## How to complete this task
From the data that follows, copy every line with the string "light".
------------------------------
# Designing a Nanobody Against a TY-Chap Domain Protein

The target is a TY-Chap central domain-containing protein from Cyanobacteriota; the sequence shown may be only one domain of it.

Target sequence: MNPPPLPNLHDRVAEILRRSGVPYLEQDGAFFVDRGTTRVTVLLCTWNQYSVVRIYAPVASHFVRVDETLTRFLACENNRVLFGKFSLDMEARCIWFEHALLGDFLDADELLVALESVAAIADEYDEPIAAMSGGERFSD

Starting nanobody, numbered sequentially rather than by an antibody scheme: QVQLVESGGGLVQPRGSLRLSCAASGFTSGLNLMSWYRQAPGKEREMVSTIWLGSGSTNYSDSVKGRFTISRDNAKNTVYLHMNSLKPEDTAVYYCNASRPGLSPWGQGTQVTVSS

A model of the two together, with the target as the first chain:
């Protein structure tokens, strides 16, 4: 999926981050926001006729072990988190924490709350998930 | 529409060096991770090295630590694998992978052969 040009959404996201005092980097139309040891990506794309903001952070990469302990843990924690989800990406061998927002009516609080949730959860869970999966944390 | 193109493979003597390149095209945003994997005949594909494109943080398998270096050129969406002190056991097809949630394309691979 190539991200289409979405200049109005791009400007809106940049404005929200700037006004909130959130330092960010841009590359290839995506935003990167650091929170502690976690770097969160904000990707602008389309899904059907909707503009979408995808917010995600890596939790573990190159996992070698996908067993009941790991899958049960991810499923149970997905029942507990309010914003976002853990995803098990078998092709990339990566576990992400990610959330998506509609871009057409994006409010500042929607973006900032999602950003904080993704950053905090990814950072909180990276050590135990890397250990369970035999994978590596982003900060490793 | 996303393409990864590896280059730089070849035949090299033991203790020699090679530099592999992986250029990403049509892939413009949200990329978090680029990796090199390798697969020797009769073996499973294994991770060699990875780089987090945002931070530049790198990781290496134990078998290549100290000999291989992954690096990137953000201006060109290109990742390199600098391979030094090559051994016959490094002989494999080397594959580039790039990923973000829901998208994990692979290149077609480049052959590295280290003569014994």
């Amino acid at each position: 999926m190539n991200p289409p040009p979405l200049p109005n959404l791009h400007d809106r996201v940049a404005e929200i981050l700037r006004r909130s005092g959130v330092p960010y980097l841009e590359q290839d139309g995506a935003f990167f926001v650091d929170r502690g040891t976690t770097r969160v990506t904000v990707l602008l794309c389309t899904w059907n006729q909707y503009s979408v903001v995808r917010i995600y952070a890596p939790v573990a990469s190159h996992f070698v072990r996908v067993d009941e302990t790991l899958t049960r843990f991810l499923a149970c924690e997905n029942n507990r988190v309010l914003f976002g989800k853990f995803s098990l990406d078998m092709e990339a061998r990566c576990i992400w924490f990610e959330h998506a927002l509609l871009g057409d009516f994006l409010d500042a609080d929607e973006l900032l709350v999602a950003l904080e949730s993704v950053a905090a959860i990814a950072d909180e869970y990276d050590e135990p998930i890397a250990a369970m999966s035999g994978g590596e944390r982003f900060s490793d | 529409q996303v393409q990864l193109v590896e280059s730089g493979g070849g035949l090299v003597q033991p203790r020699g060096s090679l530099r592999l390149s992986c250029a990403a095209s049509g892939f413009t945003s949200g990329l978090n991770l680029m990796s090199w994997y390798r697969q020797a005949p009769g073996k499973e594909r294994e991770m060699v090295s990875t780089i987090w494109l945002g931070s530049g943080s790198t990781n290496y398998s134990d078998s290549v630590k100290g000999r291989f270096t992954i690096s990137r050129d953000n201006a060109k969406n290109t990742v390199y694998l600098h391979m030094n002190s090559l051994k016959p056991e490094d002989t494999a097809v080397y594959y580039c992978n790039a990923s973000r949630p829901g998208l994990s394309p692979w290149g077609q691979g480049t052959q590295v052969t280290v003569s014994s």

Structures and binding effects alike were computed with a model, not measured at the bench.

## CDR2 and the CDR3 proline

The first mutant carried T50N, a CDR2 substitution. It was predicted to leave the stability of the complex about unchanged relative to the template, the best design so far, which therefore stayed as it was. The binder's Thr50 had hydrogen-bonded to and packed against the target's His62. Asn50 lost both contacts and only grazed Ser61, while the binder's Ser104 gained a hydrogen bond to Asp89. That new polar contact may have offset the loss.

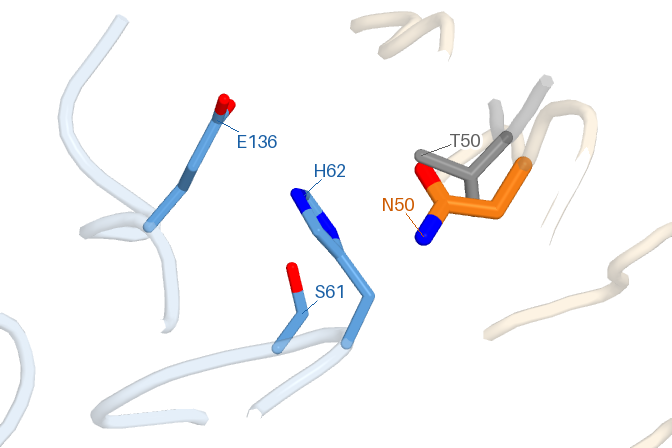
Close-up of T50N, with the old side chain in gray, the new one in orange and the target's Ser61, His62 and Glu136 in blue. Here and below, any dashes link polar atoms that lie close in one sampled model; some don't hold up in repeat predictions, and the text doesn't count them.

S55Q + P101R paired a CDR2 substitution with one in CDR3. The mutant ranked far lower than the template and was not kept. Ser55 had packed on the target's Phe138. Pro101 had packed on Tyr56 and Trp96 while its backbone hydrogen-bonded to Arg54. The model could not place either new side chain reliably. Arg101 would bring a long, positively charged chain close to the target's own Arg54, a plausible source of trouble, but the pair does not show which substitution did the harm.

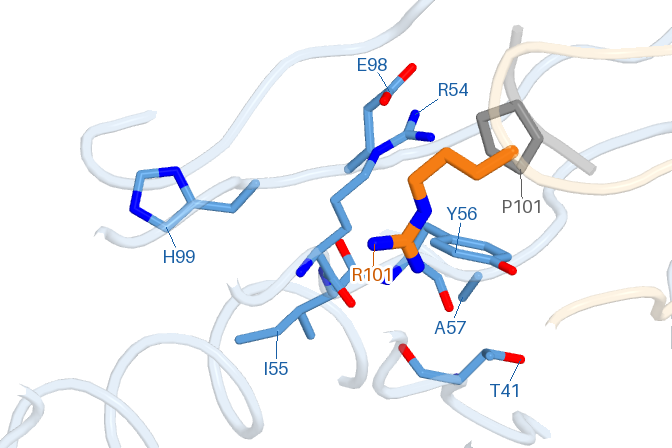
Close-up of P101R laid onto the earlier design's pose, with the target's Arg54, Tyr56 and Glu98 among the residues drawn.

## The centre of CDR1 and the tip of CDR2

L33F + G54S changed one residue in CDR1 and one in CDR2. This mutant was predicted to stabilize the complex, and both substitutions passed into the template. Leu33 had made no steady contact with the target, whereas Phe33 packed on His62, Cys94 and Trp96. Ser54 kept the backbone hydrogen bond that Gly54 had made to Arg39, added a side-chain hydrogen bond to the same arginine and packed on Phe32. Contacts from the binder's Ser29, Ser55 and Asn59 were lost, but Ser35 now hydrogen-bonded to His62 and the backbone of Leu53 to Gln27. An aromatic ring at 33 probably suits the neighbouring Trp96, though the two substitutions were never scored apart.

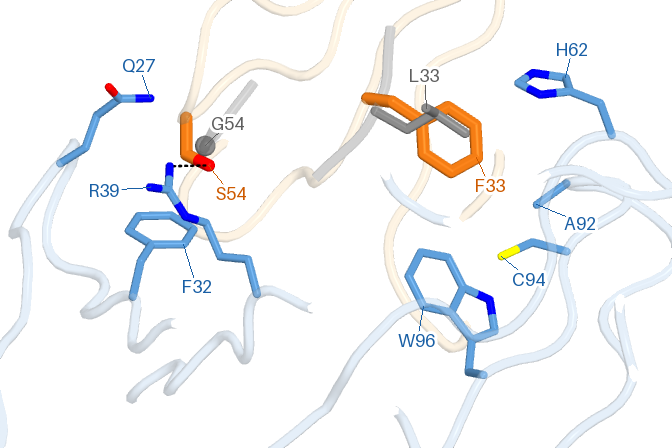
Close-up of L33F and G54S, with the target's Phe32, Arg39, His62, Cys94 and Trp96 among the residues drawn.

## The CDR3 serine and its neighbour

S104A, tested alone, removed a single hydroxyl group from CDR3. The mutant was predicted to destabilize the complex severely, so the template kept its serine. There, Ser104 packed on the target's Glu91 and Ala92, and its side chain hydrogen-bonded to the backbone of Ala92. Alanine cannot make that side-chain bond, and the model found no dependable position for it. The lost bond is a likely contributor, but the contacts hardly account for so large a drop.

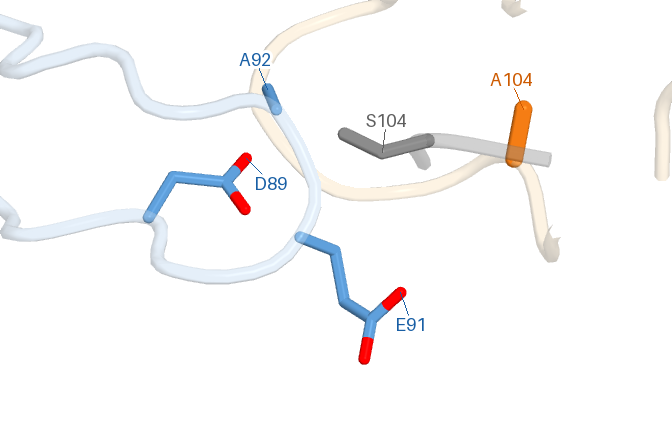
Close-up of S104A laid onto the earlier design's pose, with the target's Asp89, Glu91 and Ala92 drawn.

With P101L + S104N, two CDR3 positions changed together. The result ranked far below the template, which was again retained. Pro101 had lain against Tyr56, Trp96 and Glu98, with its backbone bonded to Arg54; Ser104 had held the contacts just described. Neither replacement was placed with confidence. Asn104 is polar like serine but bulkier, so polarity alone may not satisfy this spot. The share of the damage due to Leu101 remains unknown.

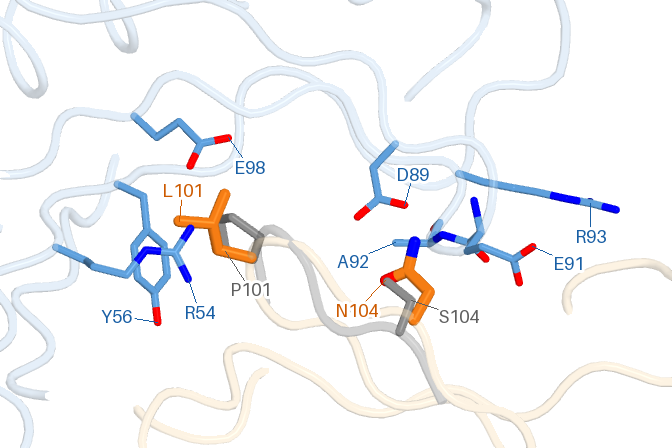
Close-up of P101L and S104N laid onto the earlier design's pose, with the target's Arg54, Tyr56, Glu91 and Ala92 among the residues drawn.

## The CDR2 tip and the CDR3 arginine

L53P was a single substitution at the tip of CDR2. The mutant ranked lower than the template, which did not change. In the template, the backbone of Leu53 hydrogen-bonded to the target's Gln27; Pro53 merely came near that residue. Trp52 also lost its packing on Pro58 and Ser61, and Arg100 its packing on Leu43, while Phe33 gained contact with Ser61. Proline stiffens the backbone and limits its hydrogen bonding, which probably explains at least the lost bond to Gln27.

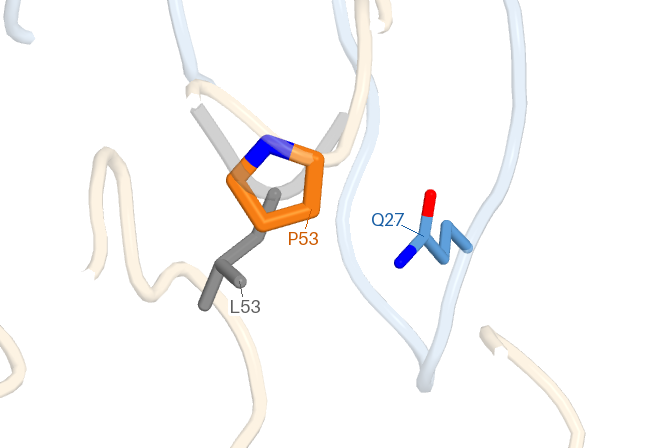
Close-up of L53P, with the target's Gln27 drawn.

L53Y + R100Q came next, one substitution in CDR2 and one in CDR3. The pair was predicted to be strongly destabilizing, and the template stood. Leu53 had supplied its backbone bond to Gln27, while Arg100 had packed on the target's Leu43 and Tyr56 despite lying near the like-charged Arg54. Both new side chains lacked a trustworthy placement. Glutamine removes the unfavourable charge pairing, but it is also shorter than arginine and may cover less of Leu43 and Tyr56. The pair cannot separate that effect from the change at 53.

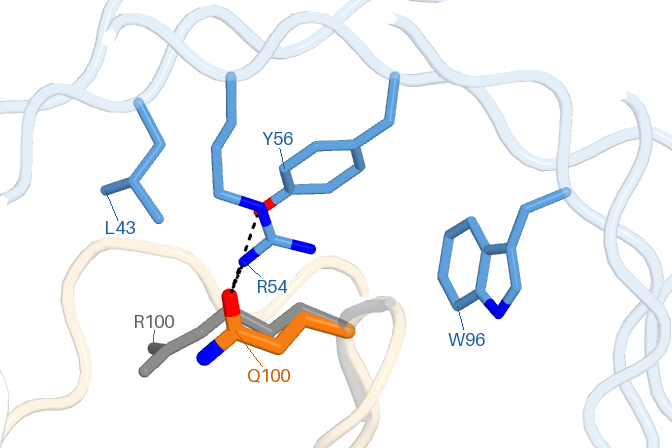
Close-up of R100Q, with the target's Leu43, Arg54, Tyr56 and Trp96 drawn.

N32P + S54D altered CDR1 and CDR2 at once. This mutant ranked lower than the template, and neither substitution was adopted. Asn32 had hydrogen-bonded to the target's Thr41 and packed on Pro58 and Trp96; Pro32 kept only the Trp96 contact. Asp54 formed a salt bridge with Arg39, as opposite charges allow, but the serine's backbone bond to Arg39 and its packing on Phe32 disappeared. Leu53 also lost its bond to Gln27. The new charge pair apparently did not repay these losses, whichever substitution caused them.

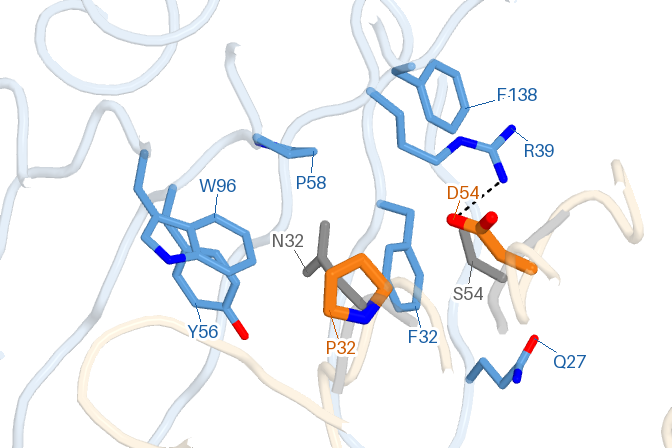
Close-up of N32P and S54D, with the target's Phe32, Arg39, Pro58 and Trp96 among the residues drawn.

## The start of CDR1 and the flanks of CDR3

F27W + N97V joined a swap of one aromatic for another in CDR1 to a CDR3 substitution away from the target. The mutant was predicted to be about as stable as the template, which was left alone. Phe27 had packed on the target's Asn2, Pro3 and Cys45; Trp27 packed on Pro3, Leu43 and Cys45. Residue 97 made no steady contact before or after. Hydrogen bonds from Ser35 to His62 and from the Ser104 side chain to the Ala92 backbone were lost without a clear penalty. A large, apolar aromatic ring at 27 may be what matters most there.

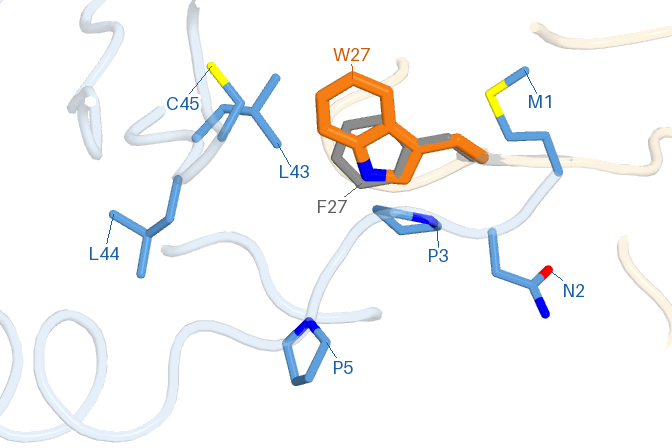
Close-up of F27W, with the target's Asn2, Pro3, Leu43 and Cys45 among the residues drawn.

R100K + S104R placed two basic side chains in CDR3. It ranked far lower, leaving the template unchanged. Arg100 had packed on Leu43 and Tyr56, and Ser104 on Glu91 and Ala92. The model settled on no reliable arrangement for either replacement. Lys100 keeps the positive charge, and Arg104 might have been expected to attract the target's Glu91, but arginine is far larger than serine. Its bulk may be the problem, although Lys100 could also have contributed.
------------------------------
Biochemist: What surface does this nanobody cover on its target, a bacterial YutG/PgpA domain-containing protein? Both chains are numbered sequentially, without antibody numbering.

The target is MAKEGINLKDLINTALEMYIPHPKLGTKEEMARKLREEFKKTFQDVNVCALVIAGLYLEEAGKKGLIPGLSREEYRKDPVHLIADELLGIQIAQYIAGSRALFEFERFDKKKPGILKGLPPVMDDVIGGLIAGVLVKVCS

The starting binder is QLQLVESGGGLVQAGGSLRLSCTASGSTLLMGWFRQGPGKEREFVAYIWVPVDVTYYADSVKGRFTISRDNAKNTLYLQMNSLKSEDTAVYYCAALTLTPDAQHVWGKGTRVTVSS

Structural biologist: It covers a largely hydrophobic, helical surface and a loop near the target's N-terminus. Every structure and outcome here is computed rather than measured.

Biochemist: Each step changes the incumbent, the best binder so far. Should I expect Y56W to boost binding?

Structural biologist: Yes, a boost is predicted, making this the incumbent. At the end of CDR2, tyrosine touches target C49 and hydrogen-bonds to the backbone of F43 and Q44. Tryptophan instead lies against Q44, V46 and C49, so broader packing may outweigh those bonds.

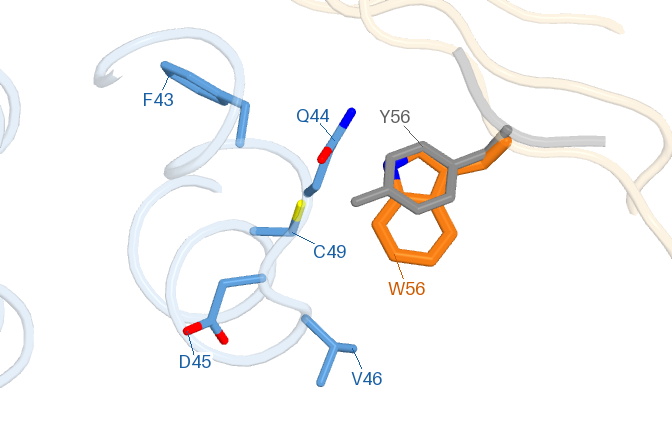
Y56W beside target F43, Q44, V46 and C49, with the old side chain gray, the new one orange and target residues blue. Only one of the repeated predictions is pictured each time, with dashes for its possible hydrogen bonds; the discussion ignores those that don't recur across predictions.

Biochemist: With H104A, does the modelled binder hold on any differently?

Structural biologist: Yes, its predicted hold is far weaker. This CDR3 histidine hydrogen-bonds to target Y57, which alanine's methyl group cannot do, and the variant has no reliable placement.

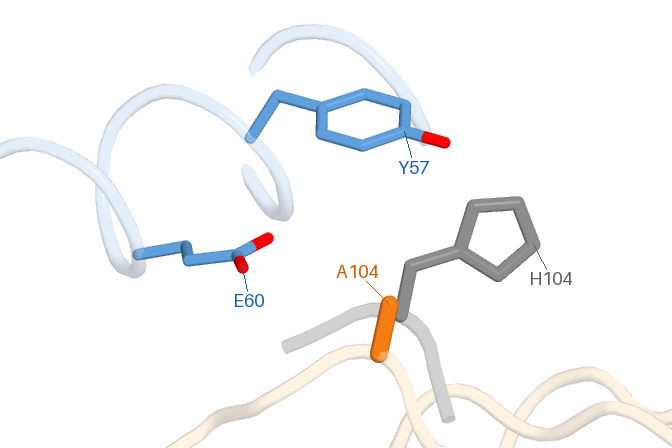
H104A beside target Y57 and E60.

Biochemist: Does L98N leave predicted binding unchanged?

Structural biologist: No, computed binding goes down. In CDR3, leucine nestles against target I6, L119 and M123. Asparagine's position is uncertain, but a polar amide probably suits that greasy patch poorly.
------------------------------
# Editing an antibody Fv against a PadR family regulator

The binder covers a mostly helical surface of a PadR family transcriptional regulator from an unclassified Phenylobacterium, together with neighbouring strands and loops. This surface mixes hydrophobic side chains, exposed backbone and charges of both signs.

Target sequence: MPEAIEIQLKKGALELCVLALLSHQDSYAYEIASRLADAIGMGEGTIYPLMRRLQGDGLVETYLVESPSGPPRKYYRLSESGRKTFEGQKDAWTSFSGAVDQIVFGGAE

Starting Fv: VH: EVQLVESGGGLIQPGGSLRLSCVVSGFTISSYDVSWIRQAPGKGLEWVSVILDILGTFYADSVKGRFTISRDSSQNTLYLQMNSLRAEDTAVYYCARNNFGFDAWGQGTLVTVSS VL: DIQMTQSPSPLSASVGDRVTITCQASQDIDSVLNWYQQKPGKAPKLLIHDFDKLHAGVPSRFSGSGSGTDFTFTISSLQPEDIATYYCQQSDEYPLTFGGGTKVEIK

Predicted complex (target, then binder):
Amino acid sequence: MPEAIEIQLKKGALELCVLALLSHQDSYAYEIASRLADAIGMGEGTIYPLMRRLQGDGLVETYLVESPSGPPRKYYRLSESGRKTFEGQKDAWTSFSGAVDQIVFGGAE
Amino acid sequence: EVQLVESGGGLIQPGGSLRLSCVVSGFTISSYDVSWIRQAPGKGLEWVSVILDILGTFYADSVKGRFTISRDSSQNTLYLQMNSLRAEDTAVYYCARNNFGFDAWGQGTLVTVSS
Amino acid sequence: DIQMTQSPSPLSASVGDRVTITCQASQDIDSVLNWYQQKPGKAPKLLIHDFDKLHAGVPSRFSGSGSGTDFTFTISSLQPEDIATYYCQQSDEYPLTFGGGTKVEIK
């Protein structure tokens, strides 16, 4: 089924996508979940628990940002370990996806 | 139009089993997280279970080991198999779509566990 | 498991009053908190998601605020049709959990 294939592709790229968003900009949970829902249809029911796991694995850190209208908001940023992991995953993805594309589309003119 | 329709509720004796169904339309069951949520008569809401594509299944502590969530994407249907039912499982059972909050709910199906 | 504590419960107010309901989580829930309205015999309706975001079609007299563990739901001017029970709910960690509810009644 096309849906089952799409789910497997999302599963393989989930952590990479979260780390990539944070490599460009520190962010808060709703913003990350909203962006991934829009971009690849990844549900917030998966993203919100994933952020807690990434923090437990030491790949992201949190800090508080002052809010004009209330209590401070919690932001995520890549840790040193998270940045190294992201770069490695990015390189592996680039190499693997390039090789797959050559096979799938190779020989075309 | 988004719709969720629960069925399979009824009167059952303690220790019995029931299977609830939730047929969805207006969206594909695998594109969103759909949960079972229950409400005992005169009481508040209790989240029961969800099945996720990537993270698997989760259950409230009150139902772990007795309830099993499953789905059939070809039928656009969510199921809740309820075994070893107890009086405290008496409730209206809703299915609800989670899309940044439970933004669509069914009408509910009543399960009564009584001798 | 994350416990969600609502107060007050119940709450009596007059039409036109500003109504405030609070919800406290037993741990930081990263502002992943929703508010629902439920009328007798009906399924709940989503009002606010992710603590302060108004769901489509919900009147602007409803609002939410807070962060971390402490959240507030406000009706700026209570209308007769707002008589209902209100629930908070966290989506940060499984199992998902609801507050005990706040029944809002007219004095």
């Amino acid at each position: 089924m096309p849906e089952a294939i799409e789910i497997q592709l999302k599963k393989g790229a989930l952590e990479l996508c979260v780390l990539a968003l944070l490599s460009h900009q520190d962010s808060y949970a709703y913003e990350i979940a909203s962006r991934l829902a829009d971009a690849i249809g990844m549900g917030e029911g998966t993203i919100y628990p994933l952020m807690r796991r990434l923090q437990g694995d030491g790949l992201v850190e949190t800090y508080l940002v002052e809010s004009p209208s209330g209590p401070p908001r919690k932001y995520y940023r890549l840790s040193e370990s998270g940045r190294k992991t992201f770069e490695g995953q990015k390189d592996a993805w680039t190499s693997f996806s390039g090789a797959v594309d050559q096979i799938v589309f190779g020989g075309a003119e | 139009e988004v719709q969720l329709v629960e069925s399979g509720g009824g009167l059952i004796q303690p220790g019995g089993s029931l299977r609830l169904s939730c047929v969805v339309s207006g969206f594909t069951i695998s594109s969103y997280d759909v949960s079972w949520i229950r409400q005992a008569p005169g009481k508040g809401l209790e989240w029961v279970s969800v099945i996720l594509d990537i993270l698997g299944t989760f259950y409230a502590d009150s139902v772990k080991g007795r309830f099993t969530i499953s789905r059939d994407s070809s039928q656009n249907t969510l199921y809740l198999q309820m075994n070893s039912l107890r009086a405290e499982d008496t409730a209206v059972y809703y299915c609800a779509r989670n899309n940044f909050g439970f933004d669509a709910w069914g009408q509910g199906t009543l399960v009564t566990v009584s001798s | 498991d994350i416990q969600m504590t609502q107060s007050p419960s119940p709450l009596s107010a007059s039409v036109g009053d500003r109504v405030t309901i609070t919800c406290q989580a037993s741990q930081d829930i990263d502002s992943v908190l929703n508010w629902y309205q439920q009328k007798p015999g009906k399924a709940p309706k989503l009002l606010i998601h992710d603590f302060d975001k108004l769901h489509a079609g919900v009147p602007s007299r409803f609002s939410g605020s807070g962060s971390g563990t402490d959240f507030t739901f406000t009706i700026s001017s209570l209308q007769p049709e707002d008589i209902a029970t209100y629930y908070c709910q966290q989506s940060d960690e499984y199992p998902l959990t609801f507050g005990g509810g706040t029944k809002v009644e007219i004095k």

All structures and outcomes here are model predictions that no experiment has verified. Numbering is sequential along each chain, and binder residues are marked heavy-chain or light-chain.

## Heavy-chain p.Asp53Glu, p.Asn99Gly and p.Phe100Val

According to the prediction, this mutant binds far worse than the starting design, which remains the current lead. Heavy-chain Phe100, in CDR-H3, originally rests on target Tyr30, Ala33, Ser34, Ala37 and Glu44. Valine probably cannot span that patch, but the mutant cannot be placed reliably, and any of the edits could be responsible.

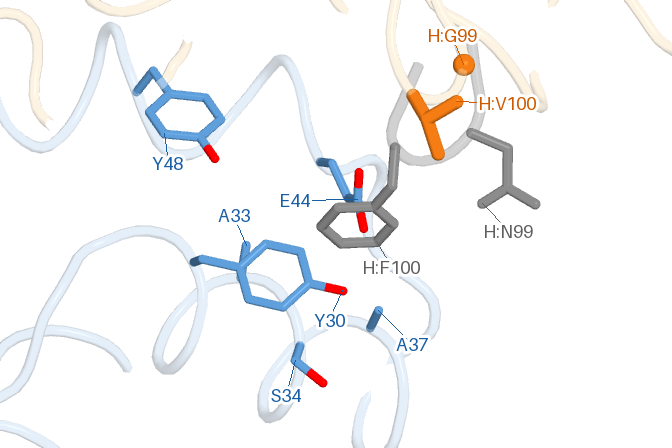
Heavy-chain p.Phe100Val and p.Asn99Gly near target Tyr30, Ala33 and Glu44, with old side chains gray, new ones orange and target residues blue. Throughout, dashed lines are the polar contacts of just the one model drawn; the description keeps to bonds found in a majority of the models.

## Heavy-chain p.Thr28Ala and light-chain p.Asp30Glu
------------------------------
## Task output
All structures and outcomes here are model predictions that no experiment has verified. Numbering is sequential along each chain, and binder residues are marked heavy-chain or light-chain.
## Heavy-chain p.Thr28Ala and light-chain p.Asp30Glu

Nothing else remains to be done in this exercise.